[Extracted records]
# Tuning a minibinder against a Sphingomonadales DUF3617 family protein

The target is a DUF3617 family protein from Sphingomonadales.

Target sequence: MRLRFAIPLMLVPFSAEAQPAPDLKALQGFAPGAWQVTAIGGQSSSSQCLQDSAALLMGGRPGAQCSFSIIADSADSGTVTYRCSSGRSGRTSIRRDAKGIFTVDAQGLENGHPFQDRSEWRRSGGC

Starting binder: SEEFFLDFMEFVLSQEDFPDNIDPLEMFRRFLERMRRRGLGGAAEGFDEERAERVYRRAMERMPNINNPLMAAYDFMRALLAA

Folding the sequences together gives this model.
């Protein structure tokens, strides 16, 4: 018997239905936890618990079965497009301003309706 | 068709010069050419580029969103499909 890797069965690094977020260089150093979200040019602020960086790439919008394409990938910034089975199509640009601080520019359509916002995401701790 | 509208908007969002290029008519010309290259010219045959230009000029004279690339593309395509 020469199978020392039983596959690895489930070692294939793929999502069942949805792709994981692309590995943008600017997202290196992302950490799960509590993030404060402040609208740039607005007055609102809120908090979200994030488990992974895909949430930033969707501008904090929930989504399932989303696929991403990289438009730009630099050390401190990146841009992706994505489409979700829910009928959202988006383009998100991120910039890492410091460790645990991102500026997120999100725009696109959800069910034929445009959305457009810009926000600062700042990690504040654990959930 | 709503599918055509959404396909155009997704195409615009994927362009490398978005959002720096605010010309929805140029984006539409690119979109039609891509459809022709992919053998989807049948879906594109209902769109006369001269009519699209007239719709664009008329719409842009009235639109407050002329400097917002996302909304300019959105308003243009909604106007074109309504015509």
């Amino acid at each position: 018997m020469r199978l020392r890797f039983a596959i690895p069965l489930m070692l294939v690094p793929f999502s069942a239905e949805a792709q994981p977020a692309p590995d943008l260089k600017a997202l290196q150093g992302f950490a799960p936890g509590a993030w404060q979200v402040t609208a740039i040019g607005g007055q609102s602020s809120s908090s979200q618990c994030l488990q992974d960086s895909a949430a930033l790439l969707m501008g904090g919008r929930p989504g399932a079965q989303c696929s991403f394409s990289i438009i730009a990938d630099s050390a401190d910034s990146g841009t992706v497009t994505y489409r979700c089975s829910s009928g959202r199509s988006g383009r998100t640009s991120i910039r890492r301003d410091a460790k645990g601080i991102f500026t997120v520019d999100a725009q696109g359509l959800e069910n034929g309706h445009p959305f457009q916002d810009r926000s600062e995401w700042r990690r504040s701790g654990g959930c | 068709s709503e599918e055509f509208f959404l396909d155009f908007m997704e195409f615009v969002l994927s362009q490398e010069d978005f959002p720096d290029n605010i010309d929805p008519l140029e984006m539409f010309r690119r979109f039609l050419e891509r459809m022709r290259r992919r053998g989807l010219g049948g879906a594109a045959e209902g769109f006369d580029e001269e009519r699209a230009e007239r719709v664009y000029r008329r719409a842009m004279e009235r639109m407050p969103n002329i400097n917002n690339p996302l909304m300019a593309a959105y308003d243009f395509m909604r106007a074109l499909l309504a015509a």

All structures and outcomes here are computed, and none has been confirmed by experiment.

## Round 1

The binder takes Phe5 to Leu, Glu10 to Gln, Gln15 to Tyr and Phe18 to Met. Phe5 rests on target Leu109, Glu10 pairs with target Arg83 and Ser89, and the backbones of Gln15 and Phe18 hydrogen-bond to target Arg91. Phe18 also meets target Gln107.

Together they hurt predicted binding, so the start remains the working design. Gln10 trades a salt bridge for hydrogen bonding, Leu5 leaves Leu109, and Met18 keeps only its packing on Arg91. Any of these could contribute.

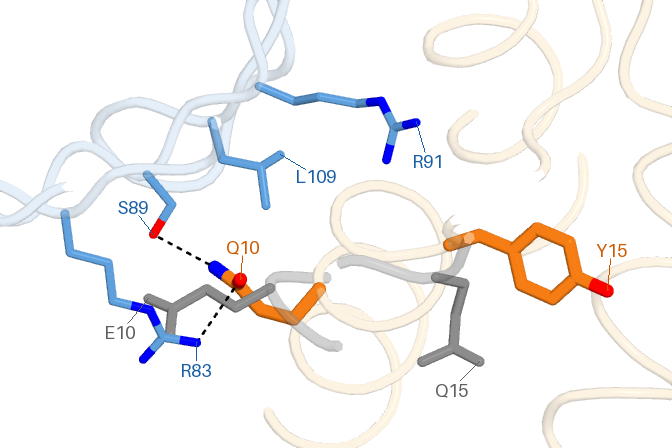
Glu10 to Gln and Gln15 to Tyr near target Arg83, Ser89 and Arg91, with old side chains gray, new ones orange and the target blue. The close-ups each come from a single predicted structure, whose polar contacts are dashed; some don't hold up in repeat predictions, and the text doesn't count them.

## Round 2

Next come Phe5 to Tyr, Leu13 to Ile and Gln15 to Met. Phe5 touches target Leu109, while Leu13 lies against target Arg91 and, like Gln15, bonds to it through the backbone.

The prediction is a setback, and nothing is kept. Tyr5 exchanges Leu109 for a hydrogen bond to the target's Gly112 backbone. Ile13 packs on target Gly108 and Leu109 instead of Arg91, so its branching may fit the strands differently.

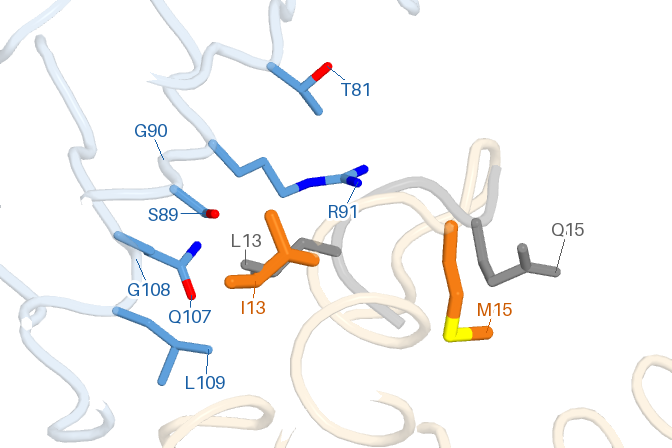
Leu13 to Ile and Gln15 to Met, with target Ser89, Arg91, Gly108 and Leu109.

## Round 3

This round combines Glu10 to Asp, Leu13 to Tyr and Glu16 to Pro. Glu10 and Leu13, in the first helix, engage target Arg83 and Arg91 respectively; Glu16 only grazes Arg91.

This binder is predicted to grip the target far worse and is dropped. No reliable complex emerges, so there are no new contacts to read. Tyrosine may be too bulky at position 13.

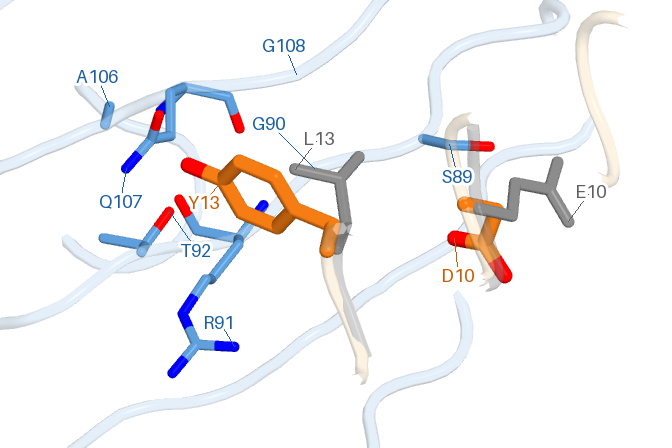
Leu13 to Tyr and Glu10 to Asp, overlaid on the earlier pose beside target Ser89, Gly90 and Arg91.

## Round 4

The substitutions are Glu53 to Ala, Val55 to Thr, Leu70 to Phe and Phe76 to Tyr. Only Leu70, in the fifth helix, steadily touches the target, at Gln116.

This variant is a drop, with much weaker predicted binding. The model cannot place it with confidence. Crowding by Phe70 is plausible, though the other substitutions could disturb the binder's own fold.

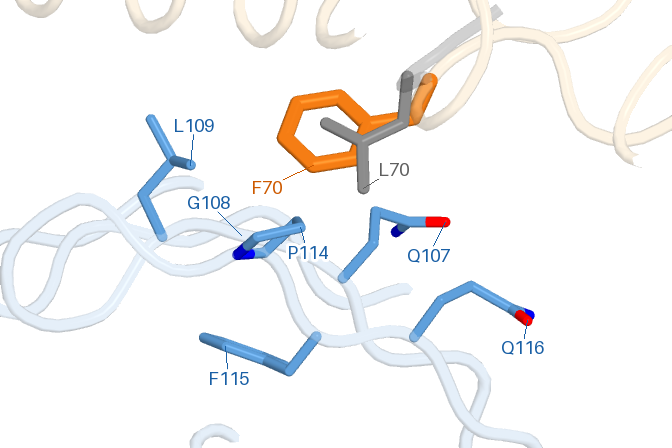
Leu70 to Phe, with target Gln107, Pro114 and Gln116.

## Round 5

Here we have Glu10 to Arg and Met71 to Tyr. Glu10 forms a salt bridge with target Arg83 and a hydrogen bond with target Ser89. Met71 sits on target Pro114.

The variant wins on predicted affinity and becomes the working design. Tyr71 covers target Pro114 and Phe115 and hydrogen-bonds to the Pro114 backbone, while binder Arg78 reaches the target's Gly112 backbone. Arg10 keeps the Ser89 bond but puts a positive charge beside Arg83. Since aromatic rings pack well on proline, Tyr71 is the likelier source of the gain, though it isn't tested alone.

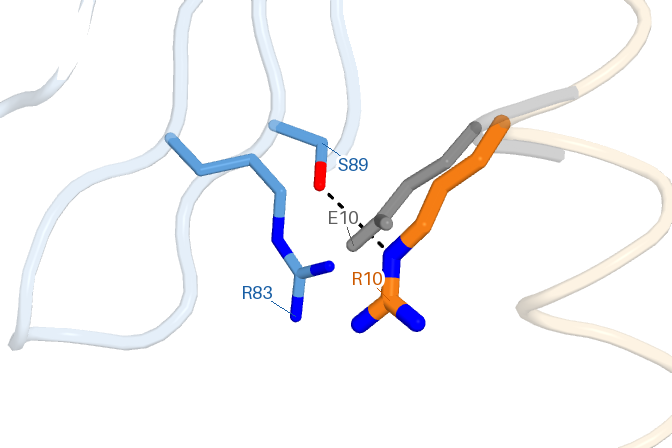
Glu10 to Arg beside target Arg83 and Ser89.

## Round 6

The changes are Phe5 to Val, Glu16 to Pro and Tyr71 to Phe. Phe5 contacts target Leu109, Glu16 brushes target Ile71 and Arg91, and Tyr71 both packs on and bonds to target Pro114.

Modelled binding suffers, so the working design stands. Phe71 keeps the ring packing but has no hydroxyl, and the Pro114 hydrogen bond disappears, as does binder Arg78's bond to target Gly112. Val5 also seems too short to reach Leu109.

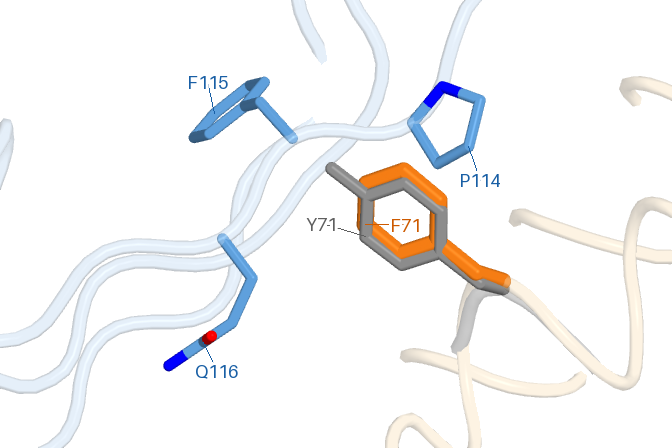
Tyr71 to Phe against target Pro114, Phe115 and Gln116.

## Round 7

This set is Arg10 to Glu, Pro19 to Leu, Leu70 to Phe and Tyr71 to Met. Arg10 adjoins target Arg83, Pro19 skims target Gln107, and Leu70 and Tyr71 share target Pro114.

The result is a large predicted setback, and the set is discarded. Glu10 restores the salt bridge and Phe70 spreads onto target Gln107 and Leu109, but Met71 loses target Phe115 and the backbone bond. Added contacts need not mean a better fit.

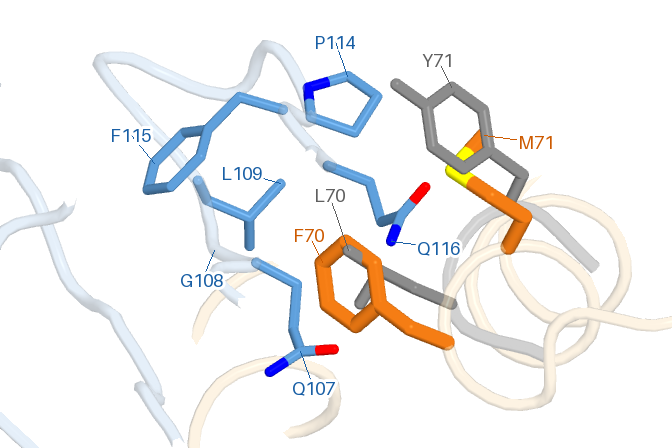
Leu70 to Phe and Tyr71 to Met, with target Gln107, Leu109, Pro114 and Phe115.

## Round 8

-- REQUIRED WORK --
All the lines above must be written out exactly, without a single picture.

-- REPLY TO THE EXERCISE --
# Tuning a minibinder against a Sphingomonadales DUF3617 family protein

The target is a DUF3617 family protein from Sphingomonadales.

Target sequence: MRLRFAIPLMLVPFSAEAQPAPDLKALQGFAPGAWQVTAIGGQSSSSQCLQDSAALLMGGRPGAQCSFSIIADSADSGTVTYRCSSGRSGRTSIRRDAKGIFTVDAQGLENGHPFQDRSEWRRSGGC

Starting binder: SEEFFLDFMEFVLSQEDFPDNIDPLEMFRRFLERMRRRGLGGAAEGFDEERAERVYRRAMERMPNINNPLMAAYDFMRALLAA

Folding the sequences together gives this model.
């Protein structure tokens, strides 16, 4: 018997239905936890618990079965497009301003309706 | 068709010069050419580029969103499909 890797069965690094977020260089150093979200040019602020960086790439919008394409990938910034089975199509640009601080520019359509916002995401701790 | 509208908007969002290029008519010309290259010219045959230009000029004279690339593309395509 020469199978020392039983596959690895489930070692294939793929999502069942949805792709994981692309590995943008600017997202290196992302950490799960509590993030404060402040609208740039607005007055609102809120908090979200994030488990992974895909949430930033969707501008904090929930989504399932989303696929991403990289438009730009630099050390401190990146841009992706994505489409979700829910009928959202988006383009998100991120910039890492410091460790645990991102500026997120999100725009696109959800069910034929445009959305457009810009926000600062700042990690504040654990959930 | 709503599918055509959404396909155009997704195409615009994927362009490398978005959002720096605010010309929805140029984006539409690119979109039609891509459809022709992919053998989807049948879906594109209902769109006369001269009519699209007239719709664009008329719409842009009235639109407050002329400097917002996302909304300019959105308003243009909604106007074109309504015509």
């Amino acid at each position: 018997m020469r199978l020392r890797f039983a596959i690895p069965l489930m070692l294939v690094p793929f999502s069942a239905e949805a792709q994981p977020a692309p590995d943008l260089k600017a997202l290196q150093g992302f950490a799960p936890g509590a993030w404060q979200v402040t609208a740039i040019g607005g007055q609102s602020s809120s908090s979200q618990c994030l488990q992974d960086s895909a949430a930033l790439l969707m501008g904090g919008r929930p989504g399932a079965q989303c696929s991403f394409s990289i438009i730009a990938d630099s050390a401190d910034s990146g841009t992706v497009t994505y489409r979700c089975s829910s009928g959202r199509s988006g383009r998100t640009s991120i910039r890492r301003d410091a460790k645990g601080i991102f500026t997120v520019d999100a725009q696109g359509l959800e069910n034929g309706h445009p959305f457009q916002d810009r926000s600062e995401w700042r990690r504040s701790g654990g959930c | 068709s709503e599918e055509f509208f959404l396909d155009f908007m997704e195409f615009v969002l994927s362009q490398e010069d978005f959002p720096d290029n605010i010309d929805p008519l140029e984006m539409f010309r690119r979109f039609l050419e891509r459809m022709r290259r992919r053998g989807l010219g049948g879906a594109a045959e209902g769109f006369d580029e001269e009519r699209a230009e007239r719709v664009y000029r008329r719409a842009m004279e009235r639109m407050p969103n002329i400097n917002n690339p996302l909304m300019a593309a959105y308003d243009f395509m909604r106007a074109l499909l309504a015509a």

All structures and outcomes here are computed, and none has been confirmed by experiment.

## Round 1

The binder takes Phe5 to Leu, Glu10 to Gln, Gln15 to Tyr and Phe18 to Met. Phe5 rests on target Leu109, Glu10 pairs with target Arg83 and Ser89, and the backbones of Gln15 and Phe18 hydrogen-bond to target Arg91. Phe18 also meets target Gln107.

Together they hurt predicted binding, so the start remains the working design. Gln10 trades a salt bridge for hydrogen bonding, Leu5 leaves Leu109, and Met18 keeps only its packing on Arg91. Any of these could contribute.

Glu10 to Gln and Gln15 to Tyr near target Arg83, Ser89 and Arg91, with old side chains gray, new ones orange and the target blue. The close-ups each come from a single predicted structure, whose polar contacts are dashed; some don't hold up in repeat predictions, and the text doesn't count them.

## Round 2

Next come Phe5 to Tyr, Leu13 to Ile and Gln15 to Met. Phe5 touches target Leu109, while Leu13 lies against target Arg91 and, like Gln15, bonds to it through the backbone.

The prediction is a setback, and nothing is kept. Tyr5 exchanges Leu109 for a hydrogen bond to the target's Gly112 backbone. Ile13 packs on target Gly108 and Leu109 instead of Arg91, so its branching may fit the strands differently.

Leu13 to Ile and Gln15 to Met, with target Ser89, Arg91, Gly108 and Leu109.

## Round 3

This round combines Glu10 to Asp, Leu13 to Tyr and Glu16 to Pro. Glu10 and Leu13, in the first helix, engage target Arg83 and Arg91 respectively; Glu16 only grazes Arg91.

This binder is predicted to grip the target far worse and is dropped. No reliable complex emerges, so there are no new contacts to read. Tyrosine may be too bulky at position 13.

Leu13 to Tyr and Glu10 to Asp, overlaid on the earlier pose beside target Ser89, Gly90 and Arg91.

## Round 4

The substitutions are Glu53 to Ala, Val55 to Thr, Leu70 to Phe and Phe76 to Tyr. Only Leu70, in the fifth helix, steadily touches the target, at Gln116.

This variant is a drop, with much weaker predicted binding. The model cannot place it with confidence. Crowding by Phe70 is plausible, though the other substitutions could disturb the binder's own fold.

Leu70 to Phe, with target Gln107, Pro114 and Gln116.

## Round 5

Here we have Glu10 to Arg and Met71 to Tyr. Glu10 forms a salt bridge with target Arg83 and a hydrogen bond with target Ser89. Met71 sits on target Pro114.

The variant wins on predicted affinity and becomes the working design. Tyr71 covers target Pro114 and Phe115 and hydrogen-bonds to the Pro114 backbone, while binder Arg78 reaches the target's Gly112 backbone. Arg10 keeps the Ser89 bond but puts a positive charge beside Arg83. Since aromatic rings pack well on proline, Tyr71 is the likelier source of the gain, though it isn't tested alone.

Glu10 to Arg beside target Arg83 and Ser89.

## Round 6

The changes are Phe5 to Val, Glu16 to Pro and Tyr71 to Phe. Phe5 contacts target Leu109, Glu16 brushes target Ile71 and Arg91, and Tyr71 both packs on and bonds to target Pro114.

Modelled binding suffers, so the working design stands. Phe71 keeps the ring packing but has no hydroxyl, and the Pro114 hydrogen bond disappears, as does binder Arg78's bond to target Gly112. Val5 also seems too short to reach Leu109.

Tyr71 to Phe against target Pro114, Phe115 and Gln116.

## Round 7

This set is Arg10 to Glu, Pro19 to Leu, Leu70 to Phe and Tyr71 to Met. Arg10 adjoins target Arg83, Pro19 skims target Gln107, and Leu70 and Tyr71 share target Pro114.

The result is a large predicted setback, and the set is discarded. Glu10 restores the salt bridge and Phe70 spreads onto target Gln107 and Leu109, but Met71 loses target Phe115 and the backbone bond. Added contacts need not mean a better fit.

Leu70 to Phe and Tyr71 to Met, with target Gln107, Leu109, Pro114 and Phe115.

## Round 8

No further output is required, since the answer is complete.